Fed Chair Janet Yellen on Friday voiced confidence in the U.S. economy's progress and suggested the country is likely ready for an interest rate increase in the near future. SUSAN WALSH/AP
Barring an unexpected economic setback, officials at the Federal Reserve appear to be all in on a March interest rate hike – or at least as all in as the typically cautious and cryptic central bankers can be.
Federal Reserve Chair Janet Yellen capped off a long list of public appearances for officials at the Fed who will meet later this month to decide if the U.S. economy is ready for an interest rate hike. In prepared remarks for a speech at the Executives' Club of Chicago, Yellen indicated such a move would "likely be appropriate" if all goes according to plan.

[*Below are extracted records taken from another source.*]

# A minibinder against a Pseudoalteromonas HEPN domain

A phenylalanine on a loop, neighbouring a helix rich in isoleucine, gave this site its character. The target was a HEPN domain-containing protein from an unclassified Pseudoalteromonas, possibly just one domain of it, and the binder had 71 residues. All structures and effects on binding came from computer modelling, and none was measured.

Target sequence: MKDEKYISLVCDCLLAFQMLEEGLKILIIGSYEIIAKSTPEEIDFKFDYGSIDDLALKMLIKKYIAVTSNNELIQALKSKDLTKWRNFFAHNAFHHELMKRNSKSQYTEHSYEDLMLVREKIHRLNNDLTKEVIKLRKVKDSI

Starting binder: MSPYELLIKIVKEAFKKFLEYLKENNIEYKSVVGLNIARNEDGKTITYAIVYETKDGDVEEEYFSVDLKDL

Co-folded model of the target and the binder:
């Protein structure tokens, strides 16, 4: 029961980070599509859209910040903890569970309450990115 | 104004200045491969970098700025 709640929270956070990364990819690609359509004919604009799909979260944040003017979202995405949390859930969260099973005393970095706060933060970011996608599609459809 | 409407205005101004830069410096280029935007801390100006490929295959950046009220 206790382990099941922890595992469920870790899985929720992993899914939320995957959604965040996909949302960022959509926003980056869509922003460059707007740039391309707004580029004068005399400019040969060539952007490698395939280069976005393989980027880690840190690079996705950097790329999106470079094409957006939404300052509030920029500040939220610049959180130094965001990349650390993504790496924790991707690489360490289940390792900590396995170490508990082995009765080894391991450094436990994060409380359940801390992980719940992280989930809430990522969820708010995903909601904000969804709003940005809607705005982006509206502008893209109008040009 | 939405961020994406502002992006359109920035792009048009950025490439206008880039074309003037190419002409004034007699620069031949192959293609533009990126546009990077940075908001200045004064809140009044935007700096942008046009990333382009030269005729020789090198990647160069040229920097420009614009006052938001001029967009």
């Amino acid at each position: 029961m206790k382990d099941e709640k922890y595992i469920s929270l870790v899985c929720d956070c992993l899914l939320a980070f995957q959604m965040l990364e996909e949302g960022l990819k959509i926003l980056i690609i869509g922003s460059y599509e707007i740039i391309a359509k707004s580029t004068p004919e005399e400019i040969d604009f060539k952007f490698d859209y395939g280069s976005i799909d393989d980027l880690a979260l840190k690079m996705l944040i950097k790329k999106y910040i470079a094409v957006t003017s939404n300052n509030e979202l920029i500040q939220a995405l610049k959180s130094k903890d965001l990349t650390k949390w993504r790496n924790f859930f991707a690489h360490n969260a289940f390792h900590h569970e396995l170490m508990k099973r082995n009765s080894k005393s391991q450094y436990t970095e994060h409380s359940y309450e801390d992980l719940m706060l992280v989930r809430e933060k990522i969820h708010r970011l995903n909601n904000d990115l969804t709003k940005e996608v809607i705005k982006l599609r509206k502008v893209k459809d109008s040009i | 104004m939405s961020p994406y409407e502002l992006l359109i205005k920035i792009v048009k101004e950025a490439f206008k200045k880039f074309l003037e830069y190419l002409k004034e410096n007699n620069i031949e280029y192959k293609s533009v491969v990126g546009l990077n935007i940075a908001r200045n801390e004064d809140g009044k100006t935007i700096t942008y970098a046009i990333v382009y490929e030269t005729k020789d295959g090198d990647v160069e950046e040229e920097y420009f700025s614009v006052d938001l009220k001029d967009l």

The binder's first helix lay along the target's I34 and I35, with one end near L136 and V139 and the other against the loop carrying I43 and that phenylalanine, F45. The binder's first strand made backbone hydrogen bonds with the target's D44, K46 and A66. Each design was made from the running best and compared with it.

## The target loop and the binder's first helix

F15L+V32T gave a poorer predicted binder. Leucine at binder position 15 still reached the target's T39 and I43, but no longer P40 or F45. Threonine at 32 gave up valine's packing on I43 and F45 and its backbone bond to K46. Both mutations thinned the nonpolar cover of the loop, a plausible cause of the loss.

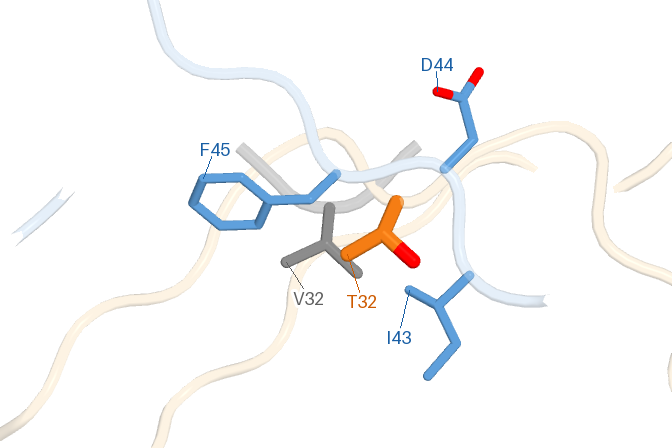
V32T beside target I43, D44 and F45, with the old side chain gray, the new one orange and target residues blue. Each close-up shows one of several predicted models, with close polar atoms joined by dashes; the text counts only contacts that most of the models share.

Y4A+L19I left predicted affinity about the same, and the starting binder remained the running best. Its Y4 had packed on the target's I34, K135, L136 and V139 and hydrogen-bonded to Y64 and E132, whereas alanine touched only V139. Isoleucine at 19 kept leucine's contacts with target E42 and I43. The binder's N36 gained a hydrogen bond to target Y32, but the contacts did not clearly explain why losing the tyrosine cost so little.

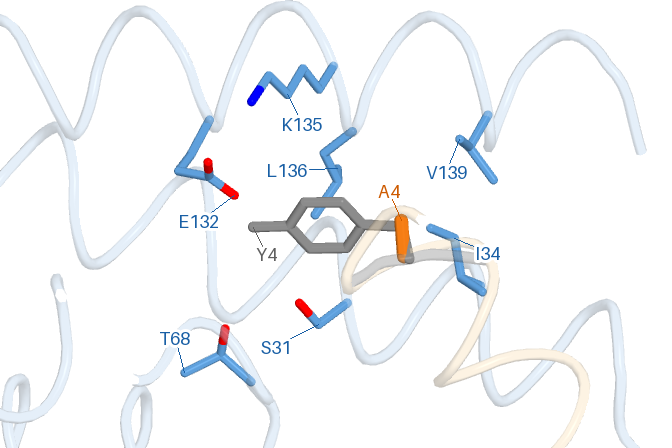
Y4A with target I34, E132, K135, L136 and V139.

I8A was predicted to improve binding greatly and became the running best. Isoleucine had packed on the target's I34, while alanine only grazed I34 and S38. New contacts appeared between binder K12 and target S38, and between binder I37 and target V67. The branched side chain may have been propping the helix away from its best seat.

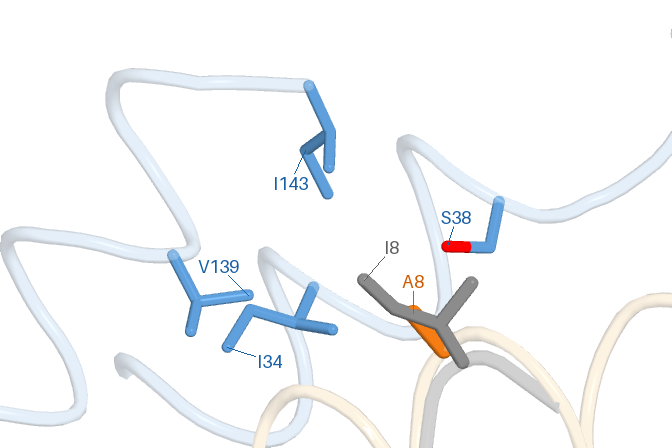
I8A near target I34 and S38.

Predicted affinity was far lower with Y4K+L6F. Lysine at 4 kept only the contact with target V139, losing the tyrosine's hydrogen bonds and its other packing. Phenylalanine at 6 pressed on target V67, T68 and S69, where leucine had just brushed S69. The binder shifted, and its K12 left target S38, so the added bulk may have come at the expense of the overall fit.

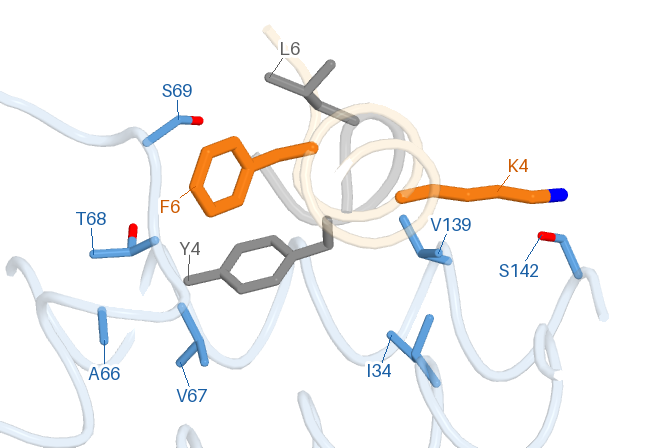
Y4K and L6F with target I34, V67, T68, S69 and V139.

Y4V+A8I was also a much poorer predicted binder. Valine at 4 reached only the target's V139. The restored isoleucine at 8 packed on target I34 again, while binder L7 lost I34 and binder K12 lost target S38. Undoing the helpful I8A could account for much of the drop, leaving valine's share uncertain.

"Indeed, at our meeting later this month, the [Federal Open Market Committee] will evaluate whether employment and inflation are continuing to evolve in line with our expectations, in which case a further adjustment of the federal funds rate would likely be appropriate," Yellen said Friday after praising a labor market that is "in the vicinity of our maximum employment objective" and inflation that is believed to be "rising toward our target."
Yellen isn't typically one to show her hand before she and her colleagues gather in Washington for one of their eight annual meetings. But her comments come after she announced last month she believed a rate hike would be appropriate "fairly soon" and after several of her colleagues earlier in the week hinted that they'd support raising the Fed's benchmark interest rate as soon as later this month.
"In my view, a rate increase is very much on the table for serious consideration at our March meeting," John Williams, who heads the Fed's regional bank in San Francisco, said Tuesday during an appearance before the Santa Cruz Chamber of Commerce.
Meanwhile, Jerome Powell, a member of the Fed's Board of Governors, told CNBC in a Thursday interview that he believes "the case for a rate increase for March has come together, and I think it's on the table for discussion."
Lael Brainard, another member of the Fed's Board, said Wednesday during a speech at Harvard University that she thinks "recent developments suggest that the macro economy may be at a transition" and that "with full employment within reach, signs of progress on our inflation mandate and a favorable shift in the balance of risks at home and abroad, it will likely be appropriate for the committee to continue gradually removing monetary accommodation."
"I actually think we're now much closer to meeting our employment and inflation objectives," Robert Kaplan, president of the Fed's regional bank in Dallas, said during an interview Tuesday on CNBC's "Squawk Box." "Once you've decided that, you need to take advantage of those windows when they present themselves."
He said he believed it would be wise for America's central bank to move on interest rates "sooner rather than later."
Yellen echoed that sentiment Friday, saying she was cognizant of the risk that the Fed waits "too long to scale back some of our support" to the economy by holding off on rate hikes. Such a scenario "could potentially require us to raise rates rapidly sometime down the road, which in turn could risk disrupting financial markets and pushing the economy into recession," she said.
"Having said that, I currently see no evidence that the Federal Reserve has fallen behind the curve, and I therefore continue to have confidence in our judgment that a gradual removal of accommodation is likely to be appropriate," Yellen said Friday.
The Fed's two key priorities – maintaining maximum employment and stable long-term inflation – have made progress in recent months, and an income report published earlier this week suggested Yellen's preferred inflationary tracker was just shy of the central bank's long-term 2-percent inflation target.
With that progress in mind, Yellen hinted Friday that 2017 could be the year the Fed sticks to its rate hike target – central bankers forecast in December that they'd be able to raise rates on three separate occasions by year's end.
"[U]nless unanticipated developments adversely affect the economic outlook, the process of scaling back accommodation likely will not be as slow as it was during the past couple of years," Yellen said.